In Star Trek: Deep Space 9 we encounter the Bajorans. They are a people with a pervasive faith in what the call the 'Prophets' who are gods by any other name. Much is made of the spiritual nature of the Bajorans and their faith; much like the Force however faith doesn't come into it as much as you might think. The fact is that periodically the Prophets send the Bajorans orbs possessed of fantastical powers(up to and including time travel). Call me cynical but how much faith is involved when your 'gods' periodically send you presents. If this wasn't enough in the very first episode of DS9 Starfleet find out where the Prophets live and meet with them. From this point on faith becomes something of a moot point; when the priesthood has god's address not believing becomes a delusional act.

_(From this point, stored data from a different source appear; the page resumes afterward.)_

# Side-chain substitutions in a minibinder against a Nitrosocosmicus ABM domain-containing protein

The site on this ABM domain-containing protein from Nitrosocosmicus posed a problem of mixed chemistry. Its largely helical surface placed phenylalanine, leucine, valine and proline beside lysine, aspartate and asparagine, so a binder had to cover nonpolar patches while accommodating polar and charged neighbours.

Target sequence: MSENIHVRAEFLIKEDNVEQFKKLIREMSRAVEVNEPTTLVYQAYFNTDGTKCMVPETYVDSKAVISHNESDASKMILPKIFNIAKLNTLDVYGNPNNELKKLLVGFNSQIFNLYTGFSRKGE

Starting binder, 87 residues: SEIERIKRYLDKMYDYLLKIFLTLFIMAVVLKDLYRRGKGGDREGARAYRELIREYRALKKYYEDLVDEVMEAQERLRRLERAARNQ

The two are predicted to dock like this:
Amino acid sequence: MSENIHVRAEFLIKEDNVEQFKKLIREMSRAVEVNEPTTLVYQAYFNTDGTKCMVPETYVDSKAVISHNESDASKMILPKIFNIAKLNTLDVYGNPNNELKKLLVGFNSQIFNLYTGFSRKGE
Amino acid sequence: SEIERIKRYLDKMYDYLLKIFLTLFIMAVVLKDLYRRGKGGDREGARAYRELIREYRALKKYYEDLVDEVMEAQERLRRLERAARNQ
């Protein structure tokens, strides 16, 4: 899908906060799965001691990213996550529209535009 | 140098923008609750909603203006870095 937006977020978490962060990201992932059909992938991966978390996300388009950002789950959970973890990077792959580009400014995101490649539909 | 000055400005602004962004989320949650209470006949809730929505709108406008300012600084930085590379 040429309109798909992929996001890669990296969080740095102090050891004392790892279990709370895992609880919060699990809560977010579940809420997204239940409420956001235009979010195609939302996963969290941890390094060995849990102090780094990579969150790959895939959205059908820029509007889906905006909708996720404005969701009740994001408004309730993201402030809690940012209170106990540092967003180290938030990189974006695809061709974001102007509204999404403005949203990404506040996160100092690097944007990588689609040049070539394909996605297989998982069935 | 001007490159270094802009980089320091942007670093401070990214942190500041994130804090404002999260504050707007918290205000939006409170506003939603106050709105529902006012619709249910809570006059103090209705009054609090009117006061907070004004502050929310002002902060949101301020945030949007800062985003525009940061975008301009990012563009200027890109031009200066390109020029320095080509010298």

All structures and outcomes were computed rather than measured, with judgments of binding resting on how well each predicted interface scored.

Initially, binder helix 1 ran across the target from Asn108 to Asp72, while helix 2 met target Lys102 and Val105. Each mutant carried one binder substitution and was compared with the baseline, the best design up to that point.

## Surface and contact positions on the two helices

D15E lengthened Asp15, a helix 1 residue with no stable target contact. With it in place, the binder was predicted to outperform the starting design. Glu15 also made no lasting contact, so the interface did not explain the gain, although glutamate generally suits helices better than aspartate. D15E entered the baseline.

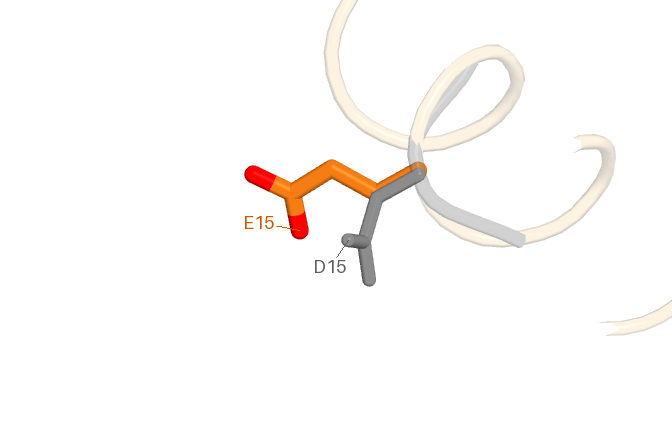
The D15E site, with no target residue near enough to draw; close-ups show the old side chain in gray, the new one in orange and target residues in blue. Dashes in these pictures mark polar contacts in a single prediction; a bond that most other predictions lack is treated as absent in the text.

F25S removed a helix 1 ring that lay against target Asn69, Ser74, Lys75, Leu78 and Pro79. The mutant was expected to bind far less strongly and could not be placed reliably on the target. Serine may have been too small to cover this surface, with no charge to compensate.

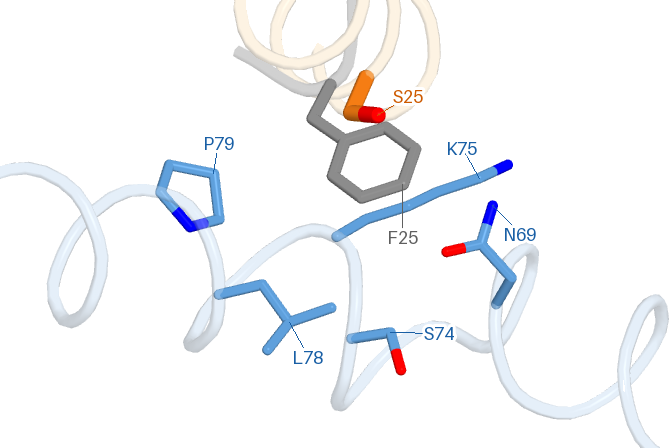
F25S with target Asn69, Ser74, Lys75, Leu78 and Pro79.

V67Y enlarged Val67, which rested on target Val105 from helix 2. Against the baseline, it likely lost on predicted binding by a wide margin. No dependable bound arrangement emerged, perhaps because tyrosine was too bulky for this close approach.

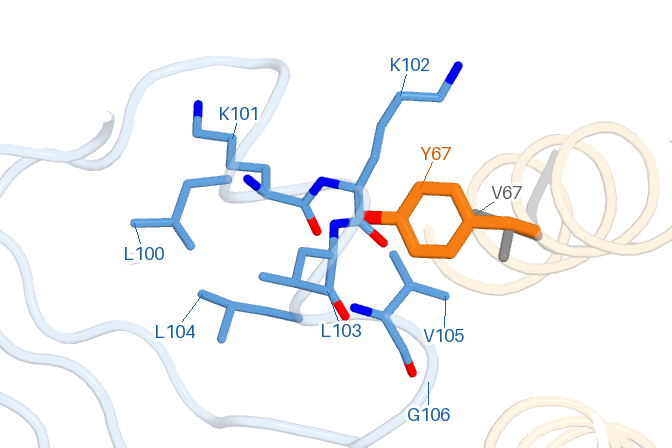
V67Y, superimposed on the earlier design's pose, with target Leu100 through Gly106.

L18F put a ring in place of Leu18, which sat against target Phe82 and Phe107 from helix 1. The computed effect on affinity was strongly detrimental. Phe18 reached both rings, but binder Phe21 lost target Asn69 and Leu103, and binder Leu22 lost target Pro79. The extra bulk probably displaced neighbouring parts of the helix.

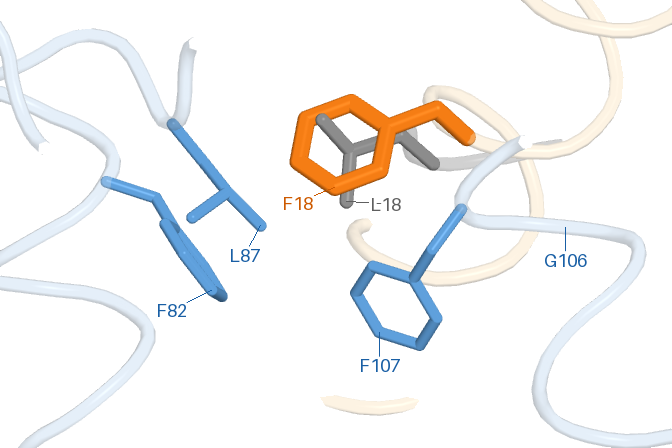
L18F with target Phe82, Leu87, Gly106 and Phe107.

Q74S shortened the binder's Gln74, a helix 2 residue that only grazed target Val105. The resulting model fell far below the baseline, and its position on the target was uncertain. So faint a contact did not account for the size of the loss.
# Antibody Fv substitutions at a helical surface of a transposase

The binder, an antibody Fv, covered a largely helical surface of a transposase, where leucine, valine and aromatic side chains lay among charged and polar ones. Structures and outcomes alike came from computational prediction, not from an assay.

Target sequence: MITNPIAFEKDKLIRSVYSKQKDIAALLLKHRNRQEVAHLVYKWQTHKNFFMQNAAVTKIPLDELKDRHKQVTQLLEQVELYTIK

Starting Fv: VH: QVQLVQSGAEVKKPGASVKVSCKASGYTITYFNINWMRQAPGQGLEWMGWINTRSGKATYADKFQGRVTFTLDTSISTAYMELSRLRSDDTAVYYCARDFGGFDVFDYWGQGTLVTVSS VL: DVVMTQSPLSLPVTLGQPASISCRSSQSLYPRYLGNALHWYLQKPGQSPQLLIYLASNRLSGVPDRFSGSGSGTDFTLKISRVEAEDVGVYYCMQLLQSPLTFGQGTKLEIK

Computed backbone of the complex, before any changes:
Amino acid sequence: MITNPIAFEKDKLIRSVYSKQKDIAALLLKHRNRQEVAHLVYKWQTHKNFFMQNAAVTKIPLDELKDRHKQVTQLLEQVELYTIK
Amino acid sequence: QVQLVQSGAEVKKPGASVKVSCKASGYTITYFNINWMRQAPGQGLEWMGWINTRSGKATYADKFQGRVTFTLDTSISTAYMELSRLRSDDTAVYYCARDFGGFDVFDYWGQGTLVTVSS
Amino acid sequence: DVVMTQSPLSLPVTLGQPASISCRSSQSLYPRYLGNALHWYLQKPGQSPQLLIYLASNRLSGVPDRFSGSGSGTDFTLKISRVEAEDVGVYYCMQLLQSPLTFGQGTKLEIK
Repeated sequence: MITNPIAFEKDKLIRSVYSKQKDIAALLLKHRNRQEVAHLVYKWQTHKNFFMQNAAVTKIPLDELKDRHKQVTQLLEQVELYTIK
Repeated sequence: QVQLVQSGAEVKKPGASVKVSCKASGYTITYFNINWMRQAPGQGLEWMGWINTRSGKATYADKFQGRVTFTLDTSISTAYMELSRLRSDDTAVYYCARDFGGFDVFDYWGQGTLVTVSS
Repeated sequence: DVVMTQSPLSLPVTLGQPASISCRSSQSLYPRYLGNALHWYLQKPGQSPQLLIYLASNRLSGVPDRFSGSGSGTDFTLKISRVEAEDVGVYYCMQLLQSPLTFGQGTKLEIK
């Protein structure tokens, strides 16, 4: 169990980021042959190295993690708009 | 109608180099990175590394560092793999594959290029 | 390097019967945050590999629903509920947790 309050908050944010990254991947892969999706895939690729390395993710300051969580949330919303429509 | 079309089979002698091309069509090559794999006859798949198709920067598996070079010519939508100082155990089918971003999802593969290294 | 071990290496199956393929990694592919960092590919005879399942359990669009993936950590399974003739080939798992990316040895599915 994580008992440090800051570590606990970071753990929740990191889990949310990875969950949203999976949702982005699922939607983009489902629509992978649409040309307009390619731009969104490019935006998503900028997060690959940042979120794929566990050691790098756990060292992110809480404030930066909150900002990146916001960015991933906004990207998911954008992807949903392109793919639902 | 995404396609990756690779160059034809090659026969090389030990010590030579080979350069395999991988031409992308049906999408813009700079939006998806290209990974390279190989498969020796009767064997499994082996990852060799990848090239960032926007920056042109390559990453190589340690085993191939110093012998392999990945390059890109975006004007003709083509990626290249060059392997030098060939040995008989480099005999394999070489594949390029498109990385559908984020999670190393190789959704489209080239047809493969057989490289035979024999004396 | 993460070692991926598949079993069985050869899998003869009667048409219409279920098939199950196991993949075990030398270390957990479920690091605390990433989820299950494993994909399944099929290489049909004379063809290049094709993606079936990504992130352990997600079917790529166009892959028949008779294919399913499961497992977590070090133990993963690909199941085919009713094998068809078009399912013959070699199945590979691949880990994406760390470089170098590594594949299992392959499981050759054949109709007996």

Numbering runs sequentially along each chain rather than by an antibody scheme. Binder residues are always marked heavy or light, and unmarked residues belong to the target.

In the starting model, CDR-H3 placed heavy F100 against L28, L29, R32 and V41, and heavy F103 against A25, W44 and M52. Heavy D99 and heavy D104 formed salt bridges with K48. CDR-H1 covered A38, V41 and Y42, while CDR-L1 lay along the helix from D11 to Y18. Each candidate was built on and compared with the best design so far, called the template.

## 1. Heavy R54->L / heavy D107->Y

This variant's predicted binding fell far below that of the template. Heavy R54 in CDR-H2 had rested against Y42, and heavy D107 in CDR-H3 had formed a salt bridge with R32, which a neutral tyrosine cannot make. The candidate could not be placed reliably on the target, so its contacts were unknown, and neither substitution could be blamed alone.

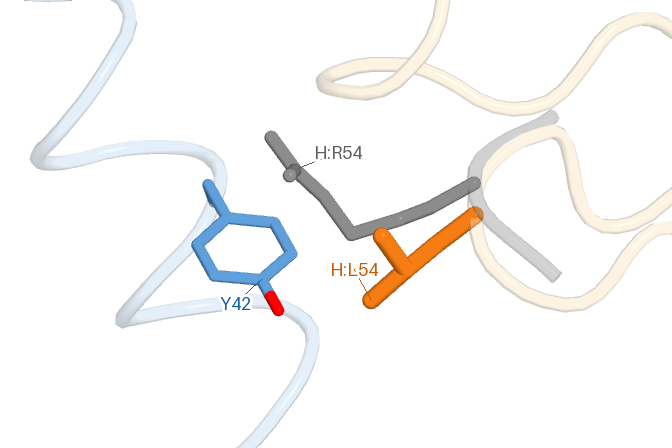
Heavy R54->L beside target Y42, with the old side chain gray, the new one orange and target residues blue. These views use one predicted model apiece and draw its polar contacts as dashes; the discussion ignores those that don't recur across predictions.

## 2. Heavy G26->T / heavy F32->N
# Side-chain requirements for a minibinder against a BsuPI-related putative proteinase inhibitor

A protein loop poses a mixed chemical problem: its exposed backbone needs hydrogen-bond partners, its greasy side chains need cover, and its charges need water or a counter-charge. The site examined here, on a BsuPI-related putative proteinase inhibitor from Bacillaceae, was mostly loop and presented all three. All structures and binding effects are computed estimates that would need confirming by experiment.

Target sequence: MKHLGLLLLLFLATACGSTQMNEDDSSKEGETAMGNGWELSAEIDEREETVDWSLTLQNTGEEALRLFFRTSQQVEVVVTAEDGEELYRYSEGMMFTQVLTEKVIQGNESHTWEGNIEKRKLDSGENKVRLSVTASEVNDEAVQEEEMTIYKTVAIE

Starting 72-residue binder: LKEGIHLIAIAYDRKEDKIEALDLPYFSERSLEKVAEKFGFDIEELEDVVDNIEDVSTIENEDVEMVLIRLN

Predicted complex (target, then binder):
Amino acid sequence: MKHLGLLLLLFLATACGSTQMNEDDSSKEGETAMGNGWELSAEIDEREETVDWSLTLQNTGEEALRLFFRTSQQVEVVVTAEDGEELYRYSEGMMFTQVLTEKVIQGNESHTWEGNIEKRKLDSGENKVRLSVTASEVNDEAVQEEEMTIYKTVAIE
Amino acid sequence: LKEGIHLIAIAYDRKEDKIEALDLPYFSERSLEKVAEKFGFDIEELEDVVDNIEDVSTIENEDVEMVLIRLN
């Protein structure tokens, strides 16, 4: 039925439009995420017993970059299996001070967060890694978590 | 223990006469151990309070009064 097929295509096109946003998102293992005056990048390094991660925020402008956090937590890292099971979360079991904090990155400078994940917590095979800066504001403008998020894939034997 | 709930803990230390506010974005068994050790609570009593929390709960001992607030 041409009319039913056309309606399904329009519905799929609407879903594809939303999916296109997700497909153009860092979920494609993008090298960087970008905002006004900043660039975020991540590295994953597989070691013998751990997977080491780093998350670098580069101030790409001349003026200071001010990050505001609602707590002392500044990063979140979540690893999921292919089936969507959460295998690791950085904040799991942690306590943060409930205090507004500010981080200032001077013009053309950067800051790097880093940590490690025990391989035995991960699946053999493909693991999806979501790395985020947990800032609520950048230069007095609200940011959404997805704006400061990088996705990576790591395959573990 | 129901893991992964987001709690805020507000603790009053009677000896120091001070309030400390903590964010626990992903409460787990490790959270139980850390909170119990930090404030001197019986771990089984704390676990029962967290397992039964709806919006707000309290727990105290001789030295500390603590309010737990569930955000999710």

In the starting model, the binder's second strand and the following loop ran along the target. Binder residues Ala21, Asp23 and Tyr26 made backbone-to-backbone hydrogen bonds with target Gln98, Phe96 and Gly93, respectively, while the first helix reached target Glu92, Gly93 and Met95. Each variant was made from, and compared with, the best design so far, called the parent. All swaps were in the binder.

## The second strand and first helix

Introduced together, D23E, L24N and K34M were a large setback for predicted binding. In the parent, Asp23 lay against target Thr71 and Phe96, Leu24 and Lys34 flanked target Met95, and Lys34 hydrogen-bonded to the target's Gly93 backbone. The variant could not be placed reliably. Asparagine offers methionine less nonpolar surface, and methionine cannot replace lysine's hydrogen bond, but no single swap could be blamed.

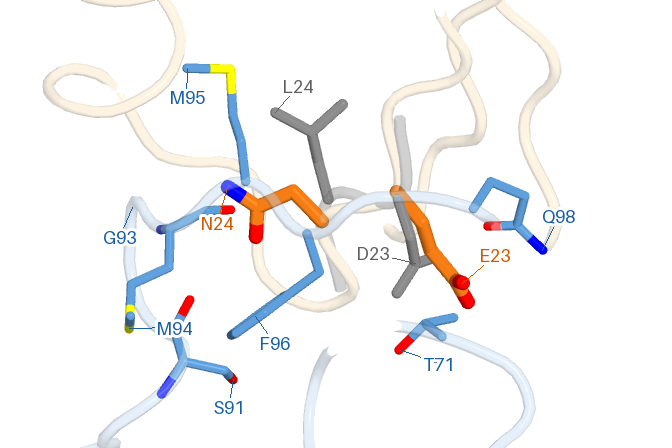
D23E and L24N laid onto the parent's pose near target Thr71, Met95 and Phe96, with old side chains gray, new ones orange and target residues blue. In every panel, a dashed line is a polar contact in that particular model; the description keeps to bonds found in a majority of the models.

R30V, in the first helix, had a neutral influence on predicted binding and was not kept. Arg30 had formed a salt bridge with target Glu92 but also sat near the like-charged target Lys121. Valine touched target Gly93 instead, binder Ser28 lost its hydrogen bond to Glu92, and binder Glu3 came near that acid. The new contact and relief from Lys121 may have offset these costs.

This is hardly the only time Star Trek decided that 'faith' and 'spirituality' need a helping hand. Commander Chakotay in Voyager meets his ancestor's 'sky spirits', who of course are aliens that periodically visited Earth. Kirk met the gods of ancient Greece and blew up more than one computer playing god. Trek is hardly alone in this either; Stargate SG-1 built an entire series around the idea of gods being objectively real and even Babylon 5 had an actual demonic possession.

So why do writers keep trotting out this idea of 'real' gods? Well leaving aside simply lazy writing(and seriously this is such a tired cliché that if it forms part of any story you are writing you should start redrafting now) I can't help but think that for some of them it's a form of wish fulfilment. We live in age where the Red Sea stubbornly refuses to part and manna does not rain down from the heavens. At the same time science keeps chipping away at the space in which a god might still exist. Perhaps there's a vicarious thrill in having a religion where the believers can turn to the sceptics and heathens and say, 'I told you so'.

1 comment:

  1. But that's not generally what happens in science fiction. Believers can't say "I told you so" because in most cases, as you note, the gods aren't real, they're just aliens or emotionally comforting objects of worship. There are very few examples I can think of, either in literary or movie/TV form, where the gods of futuristic sci-fi are actually gods and not some aliens pretending to be gods.

    Gods as actual, objectively real, supernatural deities seem exceedingly rare.